Así, operar una serie de protestas y escenarios que desestabilicen a la población, a través de la opositora Mesa de Unidad Democrática, se vuelve indispensable: porque si bien la responsabilidad en la elaboración, planeación y ejecución de la Operación Venezuela Freedom-2 se encuentra a cargo del Comando Conjunto estadounidense, el impulso de los conflictos y la generación de los diferentes escenarios es tarea de las fuerzas aliadas de la MUD involucradas; de ahí que los costos de la intervención armada sean transferidos a esta coalición.
Bajo esta perspectiva, el enfoque a aplicar por el Comando Sur se emplea bajo la estrategia de cerco y asfixia: utilizando a la Asamblea Nacional como tenaza que, previo a la caída de Maduro, obstruya la actividad gubernamental del resto de los poderes públicos; que en el proceso de transición asegure un gobierno de coalición con fuerzas empresariales y grupos políticos afines a Estados Unidos; y que tras el golpe impida que las fuerzas chavistas se reagrupen.

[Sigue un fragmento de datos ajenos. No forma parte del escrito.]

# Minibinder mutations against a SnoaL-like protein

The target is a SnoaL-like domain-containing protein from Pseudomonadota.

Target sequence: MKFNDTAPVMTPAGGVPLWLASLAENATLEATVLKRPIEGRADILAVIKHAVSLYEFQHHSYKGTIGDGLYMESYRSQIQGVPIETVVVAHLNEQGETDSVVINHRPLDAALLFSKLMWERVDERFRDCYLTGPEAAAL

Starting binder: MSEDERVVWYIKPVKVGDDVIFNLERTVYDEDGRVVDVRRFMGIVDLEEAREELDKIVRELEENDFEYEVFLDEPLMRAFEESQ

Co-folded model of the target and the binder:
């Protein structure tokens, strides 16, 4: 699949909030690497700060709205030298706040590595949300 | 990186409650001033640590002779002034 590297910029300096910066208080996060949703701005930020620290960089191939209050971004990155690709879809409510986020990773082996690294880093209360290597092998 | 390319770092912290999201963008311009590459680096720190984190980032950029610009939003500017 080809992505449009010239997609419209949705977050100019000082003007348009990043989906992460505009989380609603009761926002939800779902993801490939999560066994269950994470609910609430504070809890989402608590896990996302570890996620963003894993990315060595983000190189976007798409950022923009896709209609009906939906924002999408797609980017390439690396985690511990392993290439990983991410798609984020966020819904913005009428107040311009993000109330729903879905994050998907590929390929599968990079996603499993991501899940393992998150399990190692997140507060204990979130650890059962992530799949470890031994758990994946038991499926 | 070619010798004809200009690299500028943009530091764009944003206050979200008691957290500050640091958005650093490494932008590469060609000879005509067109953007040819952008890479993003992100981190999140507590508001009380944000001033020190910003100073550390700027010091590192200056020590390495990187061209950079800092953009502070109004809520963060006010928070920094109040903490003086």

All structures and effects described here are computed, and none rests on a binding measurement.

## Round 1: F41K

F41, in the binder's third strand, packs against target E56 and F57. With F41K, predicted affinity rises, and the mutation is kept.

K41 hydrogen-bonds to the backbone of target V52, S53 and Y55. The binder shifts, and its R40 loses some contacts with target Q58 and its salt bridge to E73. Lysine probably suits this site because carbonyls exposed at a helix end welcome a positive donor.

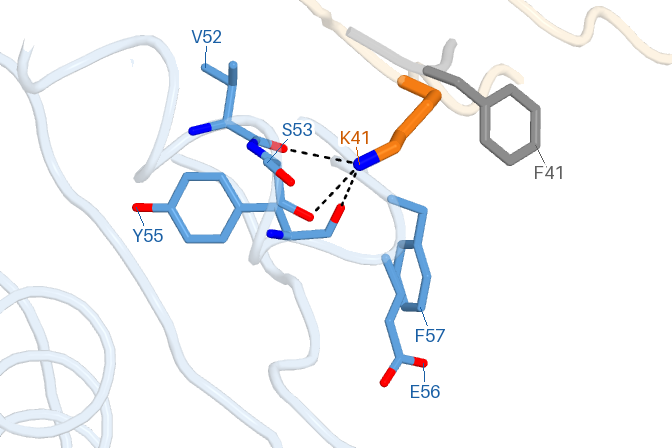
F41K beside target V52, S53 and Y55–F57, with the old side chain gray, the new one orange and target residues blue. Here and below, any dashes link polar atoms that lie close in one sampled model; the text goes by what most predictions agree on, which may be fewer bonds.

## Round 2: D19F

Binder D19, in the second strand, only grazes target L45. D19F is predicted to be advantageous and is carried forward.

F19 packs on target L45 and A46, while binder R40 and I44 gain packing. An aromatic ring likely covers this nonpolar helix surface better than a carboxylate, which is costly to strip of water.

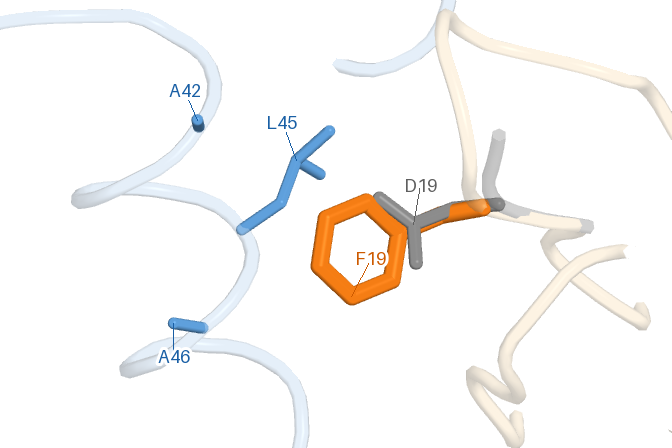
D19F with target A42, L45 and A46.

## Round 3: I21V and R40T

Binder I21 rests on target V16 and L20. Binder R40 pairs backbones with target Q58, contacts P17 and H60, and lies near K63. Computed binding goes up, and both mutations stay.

Por eso se insiste en que se debe debilitar el núcleo ideológico del chavismo heterodoxo filiando su doctrina a las peores concepciones comunistas del siglo pasado; como una ideología opuesta a la libertad y la democracia, contraria a la propiedad privada y al libre mercado.
Claro que todo esto no es nuevo. Desde la muerte de Hugo Chávez el cerco en torno de Venezuela se ha ido acrecentando y aproximado cada vez más. La crisis humanitaria en la que se encuentra ahora el país, debido a la escasez de diversos productos y servicios, por ejemplo, no es cuestión de pésimas decisiones gubernamentales (por lo menos no en solitario). De suyo, dicha crisis lleva impresa la marca que los cubanos han sufrido durante medio siglo: un férreo bloqueo comercial que, como sucedió con Salvador Allende, en Chile, de la mano de la burguesía nacional crea un ambiente de escasez artificial.

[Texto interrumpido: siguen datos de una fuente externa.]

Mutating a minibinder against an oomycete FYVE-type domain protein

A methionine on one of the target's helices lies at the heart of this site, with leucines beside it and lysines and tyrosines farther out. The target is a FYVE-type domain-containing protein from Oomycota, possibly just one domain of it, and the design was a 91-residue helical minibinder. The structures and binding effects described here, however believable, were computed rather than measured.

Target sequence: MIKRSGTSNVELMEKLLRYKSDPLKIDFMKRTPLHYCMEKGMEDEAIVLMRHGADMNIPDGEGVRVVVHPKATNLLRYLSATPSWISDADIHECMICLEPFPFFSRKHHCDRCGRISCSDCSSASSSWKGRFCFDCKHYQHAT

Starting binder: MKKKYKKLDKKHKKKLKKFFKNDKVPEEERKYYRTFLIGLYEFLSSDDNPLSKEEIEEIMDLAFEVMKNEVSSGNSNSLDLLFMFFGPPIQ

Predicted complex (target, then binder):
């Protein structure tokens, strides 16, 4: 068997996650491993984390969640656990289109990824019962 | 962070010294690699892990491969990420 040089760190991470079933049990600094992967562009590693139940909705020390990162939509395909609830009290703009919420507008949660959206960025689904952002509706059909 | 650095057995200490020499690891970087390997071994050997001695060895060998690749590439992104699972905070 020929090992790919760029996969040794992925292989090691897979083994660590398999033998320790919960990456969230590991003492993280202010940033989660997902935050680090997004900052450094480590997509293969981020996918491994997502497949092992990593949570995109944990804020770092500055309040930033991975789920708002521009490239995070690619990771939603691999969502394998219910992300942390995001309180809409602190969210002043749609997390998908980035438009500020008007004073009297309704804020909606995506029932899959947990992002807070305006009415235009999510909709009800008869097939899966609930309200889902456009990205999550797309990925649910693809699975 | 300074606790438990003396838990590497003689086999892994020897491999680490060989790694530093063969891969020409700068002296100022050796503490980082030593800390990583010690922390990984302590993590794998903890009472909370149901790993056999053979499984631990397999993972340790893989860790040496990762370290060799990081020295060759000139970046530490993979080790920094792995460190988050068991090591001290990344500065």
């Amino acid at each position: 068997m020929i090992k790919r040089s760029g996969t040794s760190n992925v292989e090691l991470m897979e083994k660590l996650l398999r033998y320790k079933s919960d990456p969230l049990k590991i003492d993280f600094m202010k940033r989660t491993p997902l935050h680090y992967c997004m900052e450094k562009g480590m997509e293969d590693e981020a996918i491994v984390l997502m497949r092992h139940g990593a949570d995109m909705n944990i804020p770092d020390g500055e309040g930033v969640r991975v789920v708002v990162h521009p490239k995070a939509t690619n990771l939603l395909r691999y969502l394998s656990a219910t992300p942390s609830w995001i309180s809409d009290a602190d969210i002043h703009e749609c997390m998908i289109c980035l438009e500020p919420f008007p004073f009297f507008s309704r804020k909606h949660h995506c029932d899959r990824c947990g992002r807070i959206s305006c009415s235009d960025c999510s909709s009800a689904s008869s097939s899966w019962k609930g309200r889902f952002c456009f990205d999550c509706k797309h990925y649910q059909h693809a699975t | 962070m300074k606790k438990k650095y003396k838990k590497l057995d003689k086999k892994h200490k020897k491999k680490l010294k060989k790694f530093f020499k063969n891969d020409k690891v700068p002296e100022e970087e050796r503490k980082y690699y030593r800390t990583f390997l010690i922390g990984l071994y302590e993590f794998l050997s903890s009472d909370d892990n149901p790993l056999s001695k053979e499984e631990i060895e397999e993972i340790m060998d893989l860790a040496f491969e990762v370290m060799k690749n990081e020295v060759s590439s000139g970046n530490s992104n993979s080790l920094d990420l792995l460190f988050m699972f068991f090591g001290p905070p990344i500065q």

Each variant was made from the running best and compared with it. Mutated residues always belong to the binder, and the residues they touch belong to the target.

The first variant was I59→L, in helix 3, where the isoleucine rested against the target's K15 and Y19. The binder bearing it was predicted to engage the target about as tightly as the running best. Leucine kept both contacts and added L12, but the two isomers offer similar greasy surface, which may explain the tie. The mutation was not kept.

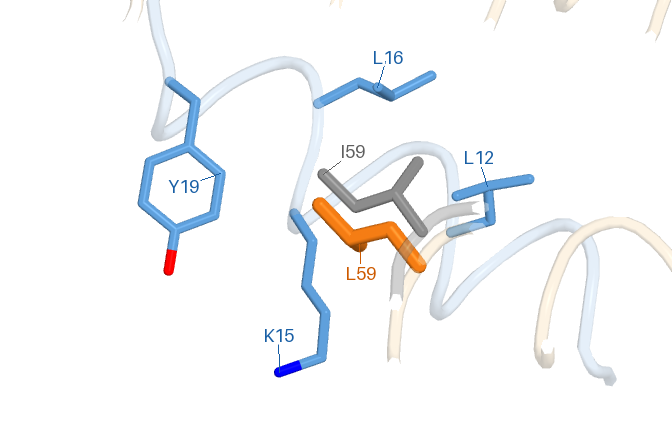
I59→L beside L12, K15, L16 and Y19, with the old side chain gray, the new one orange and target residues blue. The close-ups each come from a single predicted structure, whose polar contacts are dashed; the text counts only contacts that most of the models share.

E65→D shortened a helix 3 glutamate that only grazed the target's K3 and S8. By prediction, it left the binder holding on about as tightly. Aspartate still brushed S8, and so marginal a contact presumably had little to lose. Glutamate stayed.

De aquí que, cuando pomposamente se acusa al régimen autoritario de Nicolás Maduro sea imperante lograr distinguir que la batalla por la democracia en Venezuela no es un asunto de votos, casillas y procedimientos de pretendida libertad electoral: lo que se juega en el país es mucho más que eso. Y la realidad es que si esta sociedad aún no sucumbe no es —por lo menos no en su parte toral— debido a las decisiones gubernamentales —por demás desatinadas en algunas ocasiones, dogmáticas en otras, carentes de contenido crítico, en las más—; sino al proyecto compartido de millones de venezolanos conscientes que el tema no es la democracia, sino las múltiples democracias que cada sociedad se puede dar; todas con un contenido social y político diferente.

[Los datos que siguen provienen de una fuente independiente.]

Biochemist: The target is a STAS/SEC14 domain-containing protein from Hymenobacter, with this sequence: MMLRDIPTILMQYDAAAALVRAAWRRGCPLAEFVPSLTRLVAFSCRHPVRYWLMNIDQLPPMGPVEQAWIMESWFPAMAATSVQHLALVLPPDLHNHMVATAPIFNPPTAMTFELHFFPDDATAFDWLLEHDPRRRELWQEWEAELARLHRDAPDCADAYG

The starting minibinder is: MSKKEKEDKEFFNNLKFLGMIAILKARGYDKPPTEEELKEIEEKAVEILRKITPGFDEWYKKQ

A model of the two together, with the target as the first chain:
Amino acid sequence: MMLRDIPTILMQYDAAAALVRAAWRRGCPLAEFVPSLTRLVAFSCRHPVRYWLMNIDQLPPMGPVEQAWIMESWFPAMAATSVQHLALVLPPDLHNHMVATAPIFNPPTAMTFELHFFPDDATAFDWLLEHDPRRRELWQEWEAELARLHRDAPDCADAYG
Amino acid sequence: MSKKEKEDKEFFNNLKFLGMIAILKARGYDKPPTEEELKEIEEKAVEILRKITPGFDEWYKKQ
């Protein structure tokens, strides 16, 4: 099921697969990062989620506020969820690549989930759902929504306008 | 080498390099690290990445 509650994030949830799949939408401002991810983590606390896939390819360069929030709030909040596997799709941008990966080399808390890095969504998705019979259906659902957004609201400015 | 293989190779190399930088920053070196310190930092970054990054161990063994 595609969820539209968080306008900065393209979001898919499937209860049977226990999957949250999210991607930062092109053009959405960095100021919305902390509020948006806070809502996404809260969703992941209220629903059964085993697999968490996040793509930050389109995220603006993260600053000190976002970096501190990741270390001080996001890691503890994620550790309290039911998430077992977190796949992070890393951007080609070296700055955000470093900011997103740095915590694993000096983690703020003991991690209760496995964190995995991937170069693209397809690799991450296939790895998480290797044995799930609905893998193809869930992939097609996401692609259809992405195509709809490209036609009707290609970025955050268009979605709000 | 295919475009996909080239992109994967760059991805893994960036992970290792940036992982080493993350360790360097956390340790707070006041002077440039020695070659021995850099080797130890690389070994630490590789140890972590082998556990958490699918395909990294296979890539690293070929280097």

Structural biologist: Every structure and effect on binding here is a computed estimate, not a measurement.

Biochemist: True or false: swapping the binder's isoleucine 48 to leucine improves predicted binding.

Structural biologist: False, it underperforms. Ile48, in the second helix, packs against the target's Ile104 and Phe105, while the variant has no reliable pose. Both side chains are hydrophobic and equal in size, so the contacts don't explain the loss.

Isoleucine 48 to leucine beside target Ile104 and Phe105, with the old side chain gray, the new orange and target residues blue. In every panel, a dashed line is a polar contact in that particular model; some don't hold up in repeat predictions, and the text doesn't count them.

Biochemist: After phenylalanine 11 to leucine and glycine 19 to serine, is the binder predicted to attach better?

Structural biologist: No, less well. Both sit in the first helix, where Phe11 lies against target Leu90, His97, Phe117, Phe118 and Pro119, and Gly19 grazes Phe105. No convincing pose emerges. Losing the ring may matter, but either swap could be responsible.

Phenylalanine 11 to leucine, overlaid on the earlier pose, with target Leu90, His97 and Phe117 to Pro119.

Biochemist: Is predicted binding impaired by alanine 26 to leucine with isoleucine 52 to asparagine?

En la defensa de las democracias alternativas de América Latina, por supuesto, no se trata de ser dogmático con sus gobiernos: intentando defender lo indefendible en sus errores y exaltando sus aciertos. Simple y llanamente se trata de saber cómo, cuando se trata de las reivindicaciones latinoamericanas, la historia de asedio se repite invariable. Los mecanismos de desestabilización cambian de acuerdo al contexto en el que se den, cierto. Sin embargo, el manual de operaciones sigue siendo el mismo. Y es que cuando se trata de las venas abiertas de América Latina, la historia tiene un gran peso que, por ningún motivo, debe ser demeritada, ni mucho menos menospreciada sólo porque la agresión directa se encuentra velada por el sentido común de palabras vacías como libertad y democracia.